Integrity is a habit, and in life we all come to moments where we have to pause and make sure we are well grounded in our decisions.

Years of hard work and superior performance can often balance on what seems at the moment as a trifle. A small thing. Something fudge-able.

The right thing is usually, in the short run, harder to do the easy thing. Like telling the truth, it can seem at the moment to be the more difficult, the more time consuming, the more painful thing to do - but in the long run and when you look at that person in the mirror every AM - doing the right thing, truth, and honor are always the right decision.

Life is busy though. As fallen creatures, we are lazy by nature. We always have a little voice in our head pointing us to the easy way out. Reminding us that there may be a line there - but that's OK - who says it can't be just a little more "that way."

We're smart, we're experienced, we have the best intentions. We "get it." We know how to make it happen. It is just an arbitrary thing anyway - no one will know.


We've all been there - I doubt few have been perfect.

In that light, we should all take a moment not to throw rocks and mud - but to see and learn. By the mistakes of others - keep your path clear.
The ex-commander of a Maryland squadron that flies Navy leaders in corporate-style jets was fired after she acknowledged she lied on records that said an evaluator was on hand during flight simulator training, an investigative report obtained by The Associated Press shows.
Parker wrote that she was under pressure to get a certification done before picking up passengers from Hawaii following a Pearl Harbor 70th anniversary commemoration.
“The swirl of events surrounding (redacted’s) trip to Hawaii, the need to induct (redacted) into depot maintenance in order to keep it on track for (redacted’s) upcoming trips, and my own impending mission two days later made it seem unnecessary to upend schedules and use more resources to conduct an event I had essentially already completed,” she wrote. “I realize now that that decision was wrong, and I take full responsibility.”
That is the correct response. This is not;
“I know what I did was wrong, but I take issue with any suggestion that safety was compromised during or after this sequence of events. We performed all of the maneuvers safely and we followed all of the proper checklists and procedures for all of the trainers we flew,” she wrote. “I have flown subsequent missions with no issues whatsoever.”
No. You have evaluators for a reason - you need an objective eye on what you are doing, no matter how much faith you have in your perfection. You don't see yourself as others do. The ground is covered with greasy spots who thought the same. Don't make excuses or try to explain away what you did. You did it - you got caught. You're embarrassed. I understand. Net 2 below in headwork for that excuse.

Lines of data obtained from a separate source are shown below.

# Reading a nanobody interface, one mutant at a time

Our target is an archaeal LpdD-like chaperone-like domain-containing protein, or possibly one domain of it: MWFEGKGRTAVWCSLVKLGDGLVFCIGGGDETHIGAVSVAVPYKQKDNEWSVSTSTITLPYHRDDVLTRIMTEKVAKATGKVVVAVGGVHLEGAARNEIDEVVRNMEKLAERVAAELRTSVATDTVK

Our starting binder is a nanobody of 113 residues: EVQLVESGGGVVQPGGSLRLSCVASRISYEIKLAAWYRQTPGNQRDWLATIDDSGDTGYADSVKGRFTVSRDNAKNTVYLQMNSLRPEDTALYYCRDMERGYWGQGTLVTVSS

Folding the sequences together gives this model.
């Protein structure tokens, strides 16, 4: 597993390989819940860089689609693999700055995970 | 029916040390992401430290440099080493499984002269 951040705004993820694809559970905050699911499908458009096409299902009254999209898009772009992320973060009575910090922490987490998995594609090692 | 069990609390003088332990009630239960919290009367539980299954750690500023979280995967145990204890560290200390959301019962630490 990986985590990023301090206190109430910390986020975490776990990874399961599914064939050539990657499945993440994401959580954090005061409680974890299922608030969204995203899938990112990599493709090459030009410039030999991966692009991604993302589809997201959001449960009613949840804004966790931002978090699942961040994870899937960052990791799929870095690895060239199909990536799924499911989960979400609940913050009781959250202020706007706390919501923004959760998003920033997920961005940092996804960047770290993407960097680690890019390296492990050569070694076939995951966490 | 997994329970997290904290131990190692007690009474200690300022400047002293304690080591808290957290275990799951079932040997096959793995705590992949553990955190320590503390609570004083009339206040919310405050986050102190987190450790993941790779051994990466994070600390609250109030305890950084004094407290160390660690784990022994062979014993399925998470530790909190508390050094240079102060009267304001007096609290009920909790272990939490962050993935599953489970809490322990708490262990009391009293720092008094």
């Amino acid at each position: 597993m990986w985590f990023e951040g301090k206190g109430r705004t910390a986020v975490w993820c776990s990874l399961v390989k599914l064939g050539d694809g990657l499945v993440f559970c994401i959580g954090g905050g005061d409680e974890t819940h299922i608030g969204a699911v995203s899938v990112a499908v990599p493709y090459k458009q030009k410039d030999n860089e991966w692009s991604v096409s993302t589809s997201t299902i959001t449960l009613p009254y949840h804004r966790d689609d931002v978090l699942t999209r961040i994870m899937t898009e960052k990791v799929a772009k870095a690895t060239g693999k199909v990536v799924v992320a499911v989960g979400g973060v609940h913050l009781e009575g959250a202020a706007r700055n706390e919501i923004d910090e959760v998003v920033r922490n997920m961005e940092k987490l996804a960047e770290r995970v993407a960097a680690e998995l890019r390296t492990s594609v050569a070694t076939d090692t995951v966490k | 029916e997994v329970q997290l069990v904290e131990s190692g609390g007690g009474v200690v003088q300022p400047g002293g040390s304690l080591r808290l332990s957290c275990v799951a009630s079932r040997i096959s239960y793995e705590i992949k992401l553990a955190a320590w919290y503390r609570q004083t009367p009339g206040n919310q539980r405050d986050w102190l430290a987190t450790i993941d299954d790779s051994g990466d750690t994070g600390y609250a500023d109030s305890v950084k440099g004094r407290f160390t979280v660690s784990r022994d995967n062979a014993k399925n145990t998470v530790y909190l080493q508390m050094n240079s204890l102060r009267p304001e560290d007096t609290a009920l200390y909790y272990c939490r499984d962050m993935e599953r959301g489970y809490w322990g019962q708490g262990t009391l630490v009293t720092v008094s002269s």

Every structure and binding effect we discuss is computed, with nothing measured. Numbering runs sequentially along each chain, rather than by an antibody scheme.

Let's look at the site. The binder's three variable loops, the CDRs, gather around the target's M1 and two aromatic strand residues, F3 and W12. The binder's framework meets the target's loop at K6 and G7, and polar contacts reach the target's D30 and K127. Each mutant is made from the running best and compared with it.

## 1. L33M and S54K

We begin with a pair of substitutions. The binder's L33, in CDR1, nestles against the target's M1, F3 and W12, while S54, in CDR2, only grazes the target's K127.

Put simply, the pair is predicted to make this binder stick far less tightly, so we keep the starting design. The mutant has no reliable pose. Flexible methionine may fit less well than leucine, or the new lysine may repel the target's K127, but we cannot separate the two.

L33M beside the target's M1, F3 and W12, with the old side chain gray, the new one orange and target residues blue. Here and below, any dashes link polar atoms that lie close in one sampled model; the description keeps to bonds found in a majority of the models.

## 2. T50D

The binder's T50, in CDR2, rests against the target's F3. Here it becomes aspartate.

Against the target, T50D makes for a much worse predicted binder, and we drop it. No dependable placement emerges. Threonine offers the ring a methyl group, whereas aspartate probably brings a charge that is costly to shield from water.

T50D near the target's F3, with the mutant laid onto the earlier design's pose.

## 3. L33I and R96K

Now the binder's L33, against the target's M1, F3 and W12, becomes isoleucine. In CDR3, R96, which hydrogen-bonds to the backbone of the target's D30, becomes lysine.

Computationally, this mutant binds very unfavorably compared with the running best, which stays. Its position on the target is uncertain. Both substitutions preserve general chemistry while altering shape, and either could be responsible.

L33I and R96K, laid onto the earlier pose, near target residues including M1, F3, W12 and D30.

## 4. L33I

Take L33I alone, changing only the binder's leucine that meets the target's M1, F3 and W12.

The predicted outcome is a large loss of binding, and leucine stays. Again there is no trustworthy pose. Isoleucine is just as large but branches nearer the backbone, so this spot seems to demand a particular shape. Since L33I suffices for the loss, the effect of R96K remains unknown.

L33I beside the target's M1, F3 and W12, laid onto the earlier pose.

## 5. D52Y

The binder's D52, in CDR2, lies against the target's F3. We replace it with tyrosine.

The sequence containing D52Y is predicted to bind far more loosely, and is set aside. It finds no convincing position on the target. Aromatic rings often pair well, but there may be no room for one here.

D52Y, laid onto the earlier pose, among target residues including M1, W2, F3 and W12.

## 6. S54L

There is a habit of thinking that just because you are in Command - the rules of physics and decades of mishap data don't apply to you. How many times in Naval aviation do we need reminders? Anywhere for that matter?

VPU off the runway in AFG? CO "too busy to maintain minimum qualifications."

From the same community. Time for your annual flight check ride? You're a Commodore - not for you, right?

You're a Marine General at war? Rules are for others, right?

Here is the ground truth that works in the air, on the sea, and under the sea as well. There is little margin of error in this line of work even in peacetime. You expect your junior personnel to demonstrate professionalism? Do it yourself. If you don't, they won't. If you cheat, they'll cheat. When they do that, standards fall. People die. It is that simple.

Any leader who thinks they can be sneaky and skirt rules that they force everyone else to follow is a fool. Everyone is watching everything you do. You may think no one knows, or no one will tell - but if you do you are a fool.

If you are a leader who creates a command climate that pushes otherwise good leaders to places where they think you want them to make bad judgements - then you are worse than they are.

Sometimes being a leader means being able to say, "no" - and to accept "no" from those who work for you.